At block 650, one or more guard traces 116a-b are formed on the PCB 110. In this example, electrical traces are formed to couple the castellated vias to one another to electrically isolate the electrical contacts. For example, referring to fig. 3A, electrical traces are formed between castellated through-holes formed in the perimeter of the central opening 322 and corresponding castellated through-holes formed in the perimeter of the PCB 310. Such traces are formed on both the upper and lower surfaces of PCB 310 to create guard traces that surround PCB 210. Additionally, in this example, guard trace 316c is formed between castellated vias formed in the perimeter of the central opening 322 to couple the two wraparound guard traces 316 a-b; however, guard trace 316c is optional and may be omitted in some instances.

At block 660, the sensor line 120 is coupled to the electrical contacts 112, 114. As discussed above, the sensor wire 120 may be a coaxial sensor wire 120 having two different wires, with the inner wire extending beyond the outer wire at one end of the sensor wire 120. A portion of the exposed inner wire may be physically and electrically coupled to one of the electrical contacts 114, such as by soldering or using a clamp or other electrical coupling. A portion of the external wire may be coupled to the other electrical contact 112 using any suitable electrical coupling means.

At block 670, a suitable sensor chemistry, such as glucose oxidase, is deposited on the end of the sensor wire 120 distal from the sensor insert 100.

At block 680, the sensor insert 100 is coupled to the main PCB of the biosensor. In this example, sensor insert 100 is soldered to the primary PCB using each of the castellated through-holes formed in the perimeter of the sensor insert. In some examples, castellated through holes formed in the perimeter of the central opening may be instead or additionally welded.
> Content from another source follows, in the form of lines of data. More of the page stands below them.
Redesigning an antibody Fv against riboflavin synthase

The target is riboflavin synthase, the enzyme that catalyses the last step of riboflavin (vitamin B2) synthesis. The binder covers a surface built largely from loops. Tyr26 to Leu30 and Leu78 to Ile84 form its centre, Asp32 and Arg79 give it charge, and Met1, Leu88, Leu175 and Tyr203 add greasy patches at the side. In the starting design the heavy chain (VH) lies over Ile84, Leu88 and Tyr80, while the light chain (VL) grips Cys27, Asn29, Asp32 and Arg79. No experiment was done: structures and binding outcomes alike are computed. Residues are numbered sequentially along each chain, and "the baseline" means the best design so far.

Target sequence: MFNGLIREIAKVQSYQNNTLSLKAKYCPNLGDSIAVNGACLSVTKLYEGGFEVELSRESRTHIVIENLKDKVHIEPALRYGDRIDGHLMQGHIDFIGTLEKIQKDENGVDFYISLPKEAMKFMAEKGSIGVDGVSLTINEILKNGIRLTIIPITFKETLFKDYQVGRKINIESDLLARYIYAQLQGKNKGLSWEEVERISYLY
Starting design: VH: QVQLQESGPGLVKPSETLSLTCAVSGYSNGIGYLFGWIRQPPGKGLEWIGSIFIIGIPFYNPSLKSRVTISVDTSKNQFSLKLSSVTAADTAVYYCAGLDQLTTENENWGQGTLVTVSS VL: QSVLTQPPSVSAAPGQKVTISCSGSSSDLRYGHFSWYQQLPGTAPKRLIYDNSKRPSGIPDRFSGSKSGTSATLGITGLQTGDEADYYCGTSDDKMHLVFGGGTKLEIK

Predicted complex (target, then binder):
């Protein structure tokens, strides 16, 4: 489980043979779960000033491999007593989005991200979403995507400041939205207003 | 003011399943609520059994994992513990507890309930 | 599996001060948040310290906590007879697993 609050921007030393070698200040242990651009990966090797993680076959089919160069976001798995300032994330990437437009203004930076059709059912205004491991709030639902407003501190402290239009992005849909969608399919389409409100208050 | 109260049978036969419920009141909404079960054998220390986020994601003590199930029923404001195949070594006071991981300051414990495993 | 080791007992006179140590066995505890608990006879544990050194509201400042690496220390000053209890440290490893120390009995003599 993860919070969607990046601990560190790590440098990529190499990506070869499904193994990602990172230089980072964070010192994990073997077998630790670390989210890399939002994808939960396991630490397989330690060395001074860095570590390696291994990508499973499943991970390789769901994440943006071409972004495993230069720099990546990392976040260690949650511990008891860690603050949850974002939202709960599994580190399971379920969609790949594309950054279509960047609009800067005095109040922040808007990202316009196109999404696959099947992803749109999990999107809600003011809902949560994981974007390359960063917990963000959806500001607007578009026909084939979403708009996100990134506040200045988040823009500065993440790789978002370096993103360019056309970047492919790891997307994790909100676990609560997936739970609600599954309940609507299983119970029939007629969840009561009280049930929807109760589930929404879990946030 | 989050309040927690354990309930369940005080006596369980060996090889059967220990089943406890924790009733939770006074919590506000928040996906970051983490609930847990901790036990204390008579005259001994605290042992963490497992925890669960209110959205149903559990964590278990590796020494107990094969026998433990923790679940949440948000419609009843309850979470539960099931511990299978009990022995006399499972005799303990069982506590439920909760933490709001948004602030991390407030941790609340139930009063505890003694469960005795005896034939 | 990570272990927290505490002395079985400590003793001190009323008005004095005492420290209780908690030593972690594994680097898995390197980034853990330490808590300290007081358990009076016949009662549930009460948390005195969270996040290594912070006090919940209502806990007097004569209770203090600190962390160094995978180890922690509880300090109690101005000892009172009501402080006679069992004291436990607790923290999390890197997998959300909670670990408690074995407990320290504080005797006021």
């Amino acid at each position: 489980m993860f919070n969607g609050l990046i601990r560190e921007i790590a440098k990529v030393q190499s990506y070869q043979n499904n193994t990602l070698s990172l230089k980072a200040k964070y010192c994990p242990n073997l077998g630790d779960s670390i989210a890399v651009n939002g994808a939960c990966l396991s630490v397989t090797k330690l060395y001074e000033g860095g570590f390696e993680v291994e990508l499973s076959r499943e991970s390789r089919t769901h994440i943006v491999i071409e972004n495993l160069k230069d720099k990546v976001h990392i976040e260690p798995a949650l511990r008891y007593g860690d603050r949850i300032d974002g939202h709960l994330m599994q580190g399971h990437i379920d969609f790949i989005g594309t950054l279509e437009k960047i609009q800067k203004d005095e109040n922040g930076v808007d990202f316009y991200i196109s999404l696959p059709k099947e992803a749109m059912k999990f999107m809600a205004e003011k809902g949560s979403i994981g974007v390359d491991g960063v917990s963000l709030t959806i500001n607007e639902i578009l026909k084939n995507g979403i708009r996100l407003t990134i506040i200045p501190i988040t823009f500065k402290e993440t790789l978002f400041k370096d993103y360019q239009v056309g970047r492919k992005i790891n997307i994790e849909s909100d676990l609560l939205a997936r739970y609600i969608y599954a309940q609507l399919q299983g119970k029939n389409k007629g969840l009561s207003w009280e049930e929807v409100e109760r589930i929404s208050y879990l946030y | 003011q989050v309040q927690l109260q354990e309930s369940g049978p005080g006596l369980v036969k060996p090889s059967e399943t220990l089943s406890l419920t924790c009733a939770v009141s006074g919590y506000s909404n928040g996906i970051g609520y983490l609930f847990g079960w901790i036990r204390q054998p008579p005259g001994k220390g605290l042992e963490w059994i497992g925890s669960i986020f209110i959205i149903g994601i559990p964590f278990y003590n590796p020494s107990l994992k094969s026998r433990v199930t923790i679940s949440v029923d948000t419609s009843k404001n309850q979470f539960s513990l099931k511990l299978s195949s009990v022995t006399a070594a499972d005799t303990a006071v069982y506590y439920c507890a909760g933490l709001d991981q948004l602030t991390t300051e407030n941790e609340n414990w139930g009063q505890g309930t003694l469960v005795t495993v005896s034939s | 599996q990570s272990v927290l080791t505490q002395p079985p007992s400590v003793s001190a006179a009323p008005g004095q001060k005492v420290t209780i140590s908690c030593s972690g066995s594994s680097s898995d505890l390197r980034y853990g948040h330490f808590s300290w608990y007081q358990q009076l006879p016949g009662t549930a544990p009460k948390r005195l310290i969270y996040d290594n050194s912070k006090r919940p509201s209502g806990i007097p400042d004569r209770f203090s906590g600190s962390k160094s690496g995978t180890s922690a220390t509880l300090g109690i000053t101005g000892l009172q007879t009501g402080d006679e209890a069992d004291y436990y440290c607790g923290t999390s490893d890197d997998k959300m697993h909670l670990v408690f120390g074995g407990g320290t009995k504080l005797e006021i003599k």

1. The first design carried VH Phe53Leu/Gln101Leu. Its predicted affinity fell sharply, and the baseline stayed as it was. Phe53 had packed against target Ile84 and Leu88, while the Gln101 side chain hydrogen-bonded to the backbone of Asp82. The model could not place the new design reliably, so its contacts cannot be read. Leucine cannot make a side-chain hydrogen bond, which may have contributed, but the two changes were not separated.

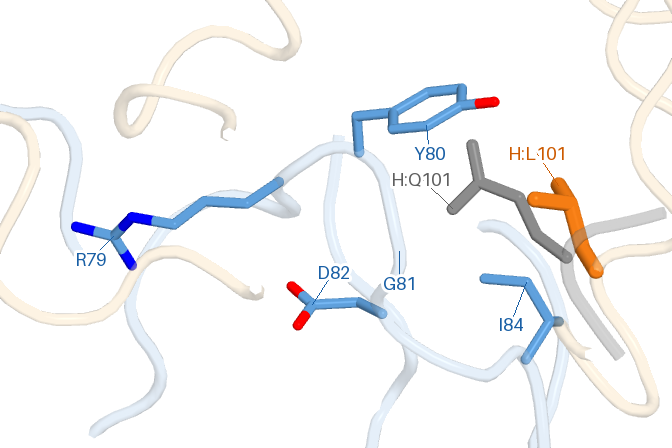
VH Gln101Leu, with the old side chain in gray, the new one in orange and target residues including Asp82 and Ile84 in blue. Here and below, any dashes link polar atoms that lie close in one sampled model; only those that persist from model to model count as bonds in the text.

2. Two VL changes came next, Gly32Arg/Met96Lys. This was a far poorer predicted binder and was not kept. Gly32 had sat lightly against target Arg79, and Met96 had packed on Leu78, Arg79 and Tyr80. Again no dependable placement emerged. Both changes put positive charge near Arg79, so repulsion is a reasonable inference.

Although the steps of method 600 above are described in a particular order, it should be understood that different orders may be used according to different examples. For example, block 630 may be performed after block 650, or block 650 may be performed before block 640 or block 630.

The foregoing description of certain examples has been presented for purposes of illustration and description only and is not intended to be exhaustive or to limit the disclosure to the precise forms disclosed. Many modifications and adaptations of the present disclosure will be apparent to those skilled in the art without departing from the spirit and scope of the disclosure.

Reference herein to an example or implementation means that a particular feature, structure, operation, or other characteristic described in connection with the example can be included in at least one implementation of the present disclosure. The present disclosure is not limited to the specific examples or embodiments described herein. The appearances of the phrases "in one example," "in an example," "in one embodiment," or "in an embodiment," or variations thereof, in various places in the specification are not necessarily referring to the same example or embodiment. Any particular feature, structure, operation, or other characteristic described in this specification in connection with one example or implementation may be combined with other features, structures, operations, or other characteristics described in connection with any other example or implementation.

The word "or" as used herein is intended to encompass both inclusive and exclusive "or" conditions. In other words, a or B or C comprise any or all of the following alternative combinations as appropriate for the particular use: only A; only B; only C; only A and B; only A and C; only B and C; and A, B and C.